Toulouse, je suis armé jusqu’aux dents. À mon flanc, dans son étui d’étoiles, brille le revolver de la nuit. Soulève le jupon de tes ponts, Toulouse, aujourd’hui je suis un guerrier, demain, je serai ton amant solaire…
Blagnac, Ramonville-Saint-Ange, toutes tes banlieues subissent déjà la loi de mes plus vaillants crapauds. Les pare-brise des automobiles sont couverts de bave. J’entends, ici, dans ma voiture, le cri de ceux qui croyaient fini le temps du meurtre. Les casques de la police volent en éclats sous les coups de bec des buses. Ce soir, quand j’entrerai dans la chambre de Laure, j’aurais lâché, sur tes quartiers les plus chics, mes légions d’aspic…

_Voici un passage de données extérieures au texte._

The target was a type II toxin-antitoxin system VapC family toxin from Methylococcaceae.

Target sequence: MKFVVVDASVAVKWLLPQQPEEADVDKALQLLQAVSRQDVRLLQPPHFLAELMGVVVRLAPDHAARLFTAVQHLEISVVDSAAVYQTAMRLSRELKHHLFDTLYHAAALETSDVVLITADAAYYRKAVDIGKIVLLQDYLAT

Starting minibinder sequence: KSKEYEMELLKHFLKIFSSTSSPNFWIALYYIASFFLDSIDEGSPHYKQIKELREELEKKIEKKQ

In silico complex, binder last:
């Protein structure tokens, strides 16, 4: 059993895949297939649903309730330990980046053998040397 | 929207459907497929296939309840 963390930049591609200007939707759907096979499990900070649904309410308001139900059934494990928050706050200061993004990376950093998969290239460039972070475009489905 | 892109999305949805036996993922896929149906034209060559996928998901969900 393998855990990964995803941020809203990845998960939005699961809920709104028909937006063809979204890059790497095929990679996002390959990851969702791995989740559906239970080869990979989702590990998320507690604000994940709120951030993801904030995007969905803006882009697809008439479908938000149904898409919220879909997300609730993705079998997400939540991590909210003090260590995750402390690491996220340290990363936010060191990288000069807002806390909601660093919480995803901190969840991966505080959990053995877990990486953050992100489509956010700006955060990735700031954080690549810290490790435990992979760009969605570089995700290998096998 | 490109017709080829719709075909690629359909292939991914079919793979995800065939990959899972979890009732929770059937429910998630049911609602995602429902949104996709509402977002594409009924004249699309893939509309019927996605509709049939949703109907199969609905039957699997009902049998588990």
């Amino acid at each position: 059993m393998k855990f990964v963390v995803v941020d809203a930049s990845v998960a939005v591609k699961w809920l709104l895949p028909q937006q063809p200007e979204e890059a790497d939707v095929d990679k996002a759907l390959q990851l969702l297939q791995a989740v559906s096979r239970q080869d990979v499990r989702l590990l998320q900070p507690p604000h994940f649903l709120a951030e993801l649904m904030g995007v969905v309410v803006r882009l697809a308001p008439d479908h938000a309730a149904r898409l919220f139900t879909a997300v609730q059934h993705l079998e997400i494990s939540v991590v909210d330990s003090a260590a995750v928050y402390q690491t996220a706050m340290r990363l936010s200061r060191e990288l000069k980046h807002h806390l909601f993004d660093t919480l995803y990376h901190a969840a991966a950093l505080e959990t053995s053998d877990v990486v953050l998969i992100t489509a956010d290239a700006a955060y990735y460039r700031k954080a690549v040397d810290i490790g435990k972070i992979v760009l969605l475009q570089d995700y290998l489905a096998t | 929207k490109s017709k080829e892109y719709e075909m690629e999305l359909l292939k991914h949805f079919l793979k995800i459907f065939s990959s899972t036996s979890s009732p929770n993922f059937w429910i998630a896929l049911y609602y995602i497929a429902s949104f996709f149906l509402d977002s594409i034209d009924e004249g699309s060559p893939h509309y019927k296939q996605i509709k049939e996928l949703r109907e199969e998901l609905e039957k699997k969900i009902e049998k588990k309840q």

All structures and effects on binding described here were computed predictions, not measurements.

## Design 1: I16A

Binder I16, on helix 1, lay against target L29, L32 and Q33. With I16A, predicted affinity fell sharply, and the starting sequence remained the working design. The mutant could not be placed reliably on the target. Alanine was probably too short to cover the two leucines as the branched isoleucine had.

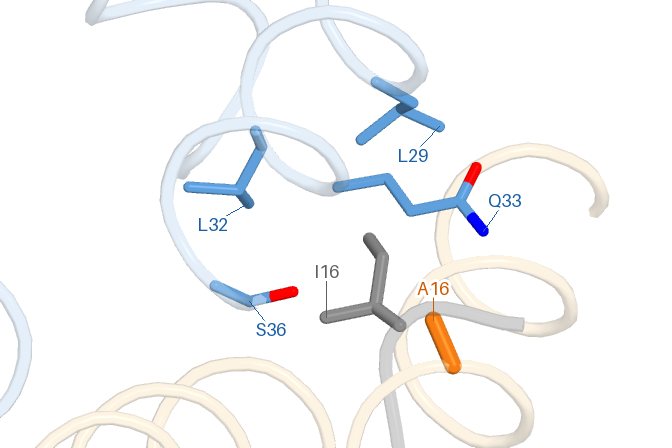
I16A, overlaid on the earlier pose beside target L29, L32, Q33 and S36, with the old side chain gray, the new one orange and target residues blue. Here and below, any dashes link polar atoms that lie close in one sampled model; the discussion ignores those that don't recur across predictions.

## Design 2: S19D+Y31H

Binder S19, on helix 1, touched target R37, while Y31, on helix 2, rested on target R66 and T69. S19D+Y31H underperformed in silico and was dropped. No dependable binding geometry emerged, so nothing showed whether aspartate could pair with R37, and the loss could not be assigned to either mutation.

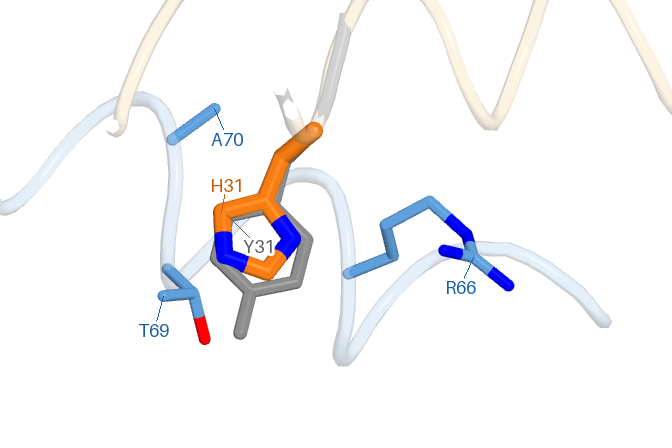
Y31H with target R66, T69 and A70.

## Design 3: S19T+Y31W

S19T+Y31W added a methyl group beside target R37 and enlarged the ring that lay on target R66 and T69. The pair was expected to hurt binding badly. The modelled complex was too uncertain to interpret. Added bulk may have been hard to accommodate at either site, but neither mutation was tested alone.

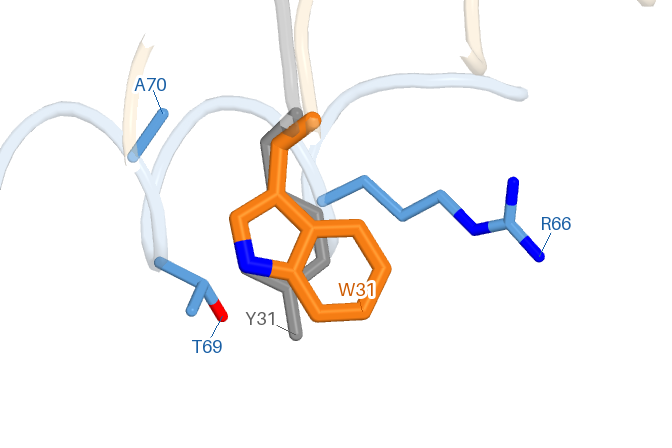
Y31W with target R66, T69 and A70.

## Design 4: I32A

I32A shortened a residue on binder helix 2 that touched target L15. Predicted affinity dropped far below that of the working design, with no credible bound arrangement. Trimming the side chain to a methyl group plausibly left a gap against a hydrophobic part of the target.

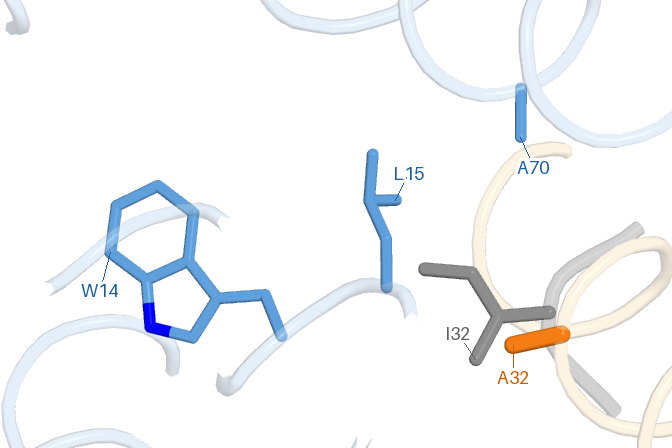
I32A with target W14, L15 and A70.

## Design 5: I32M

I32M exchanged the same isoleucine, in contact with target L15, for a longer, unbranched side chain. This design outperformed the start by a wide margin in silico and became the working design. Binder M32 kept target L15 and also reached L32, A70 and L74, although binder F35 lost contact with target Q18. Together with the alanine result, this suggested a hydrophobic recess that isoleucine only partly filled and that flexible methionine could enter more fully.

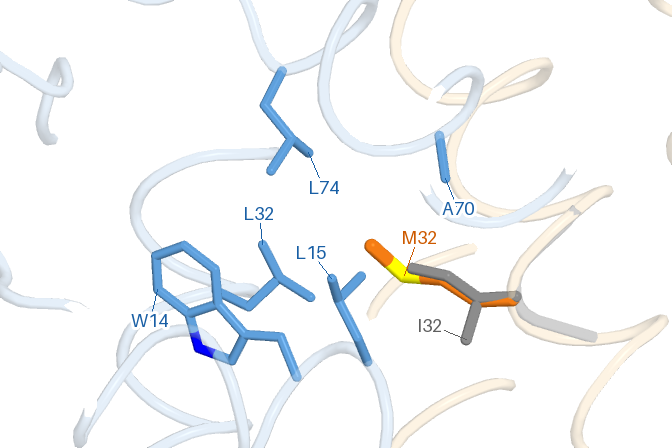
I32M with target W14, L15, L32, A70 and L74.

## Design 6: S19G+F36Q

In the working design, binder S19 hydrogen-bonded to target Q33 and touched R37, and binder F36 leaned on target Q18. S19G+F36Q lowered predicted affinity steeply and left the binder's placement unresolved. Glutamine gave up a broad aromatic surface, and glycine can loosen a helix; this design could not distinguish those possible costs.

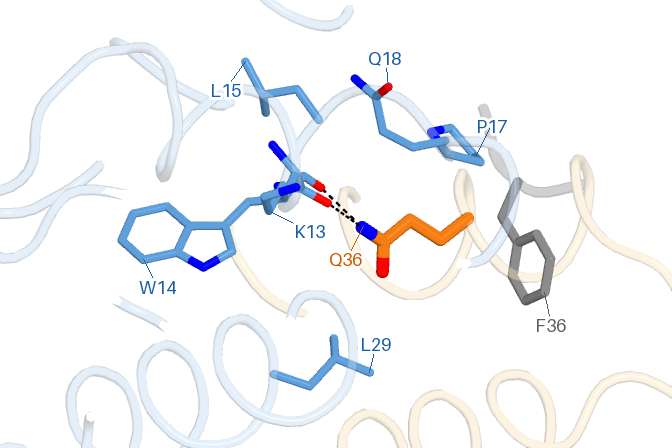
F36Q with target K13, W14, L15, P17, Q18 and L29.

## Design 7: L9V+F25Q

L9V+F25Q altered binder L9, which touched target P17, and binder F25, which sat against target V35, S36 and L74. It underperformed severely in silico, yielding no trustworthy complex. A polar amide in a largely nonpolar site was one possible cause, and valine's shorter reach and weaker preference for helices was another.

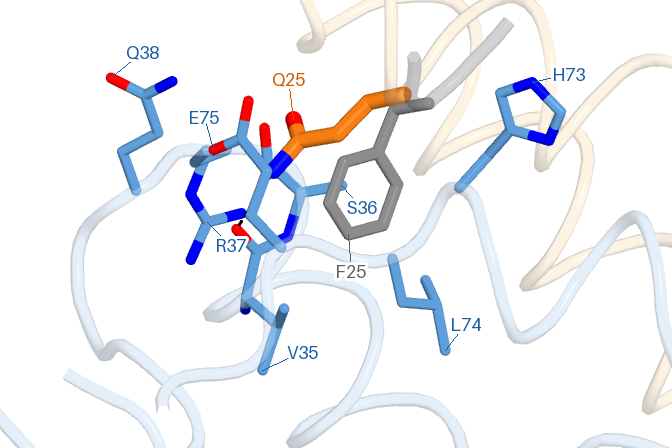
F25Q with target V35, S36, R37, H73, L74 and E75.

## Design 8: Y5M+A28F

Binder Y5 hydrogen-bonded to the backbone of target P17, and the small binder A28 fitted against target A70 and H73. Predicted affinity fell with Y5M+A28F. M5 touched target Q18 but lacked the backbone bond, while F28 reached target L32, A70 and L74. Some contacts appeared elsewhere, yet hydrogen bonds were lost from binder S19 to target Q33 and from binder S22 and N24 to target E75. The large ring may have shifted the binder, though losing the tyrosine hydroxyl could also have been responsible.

Effrayée, tu vois briller la pointe en or de mon pétrolier. Il te dit qu’il est temps de renoncer à cette somnolence post-industrielle. Un chant barbare naît dans ma gorge. Mélodie carnassière, lexique charnu, chatte, bite, ventre, bouche. Toulouse, mes couilles sont meurtrières, elles te préparent de beaux Oradour-sur-Glandes…
Toulouse, je suis un écrivain, je remue le sang dans les entrailles de l’aorte, je suis un agitateur néronien de viscères, je hais toute forme de coagulation…
Je viens épouser Laure, femme dont la langue poignarde les hosties, Breton dixit. Je viens vers elle. Nous mettrons le feu aux déclarations d’amour municipales, aux chroniques « Hyménée » des quotidiens. Toute la petite verberie crétine, noces d’argent, de platine et d’or, prendra le poing de l’amour sur la gueule. Nous boirons le plus ancien breuvage et le monde jusqu’à la lie. Âme nuque et ventre. Tu ne pourras résister longtemps à mes hordes de ronces, à mes régiments désordonnés de loups, Toulouse ! La Garonne, lassée de charrier tes eaux savonneuses, renoue avec la mémoire des torrents. Elle reprend ses droits. Gare Matabiau, les chauves-souris s’accrochent aux arêtes des trains, et les renards, bénéficiant de la complicité des caténaires, ont bloqué toutes les issues et se nourrissent allègrement de la chair fraîche des voyageurs…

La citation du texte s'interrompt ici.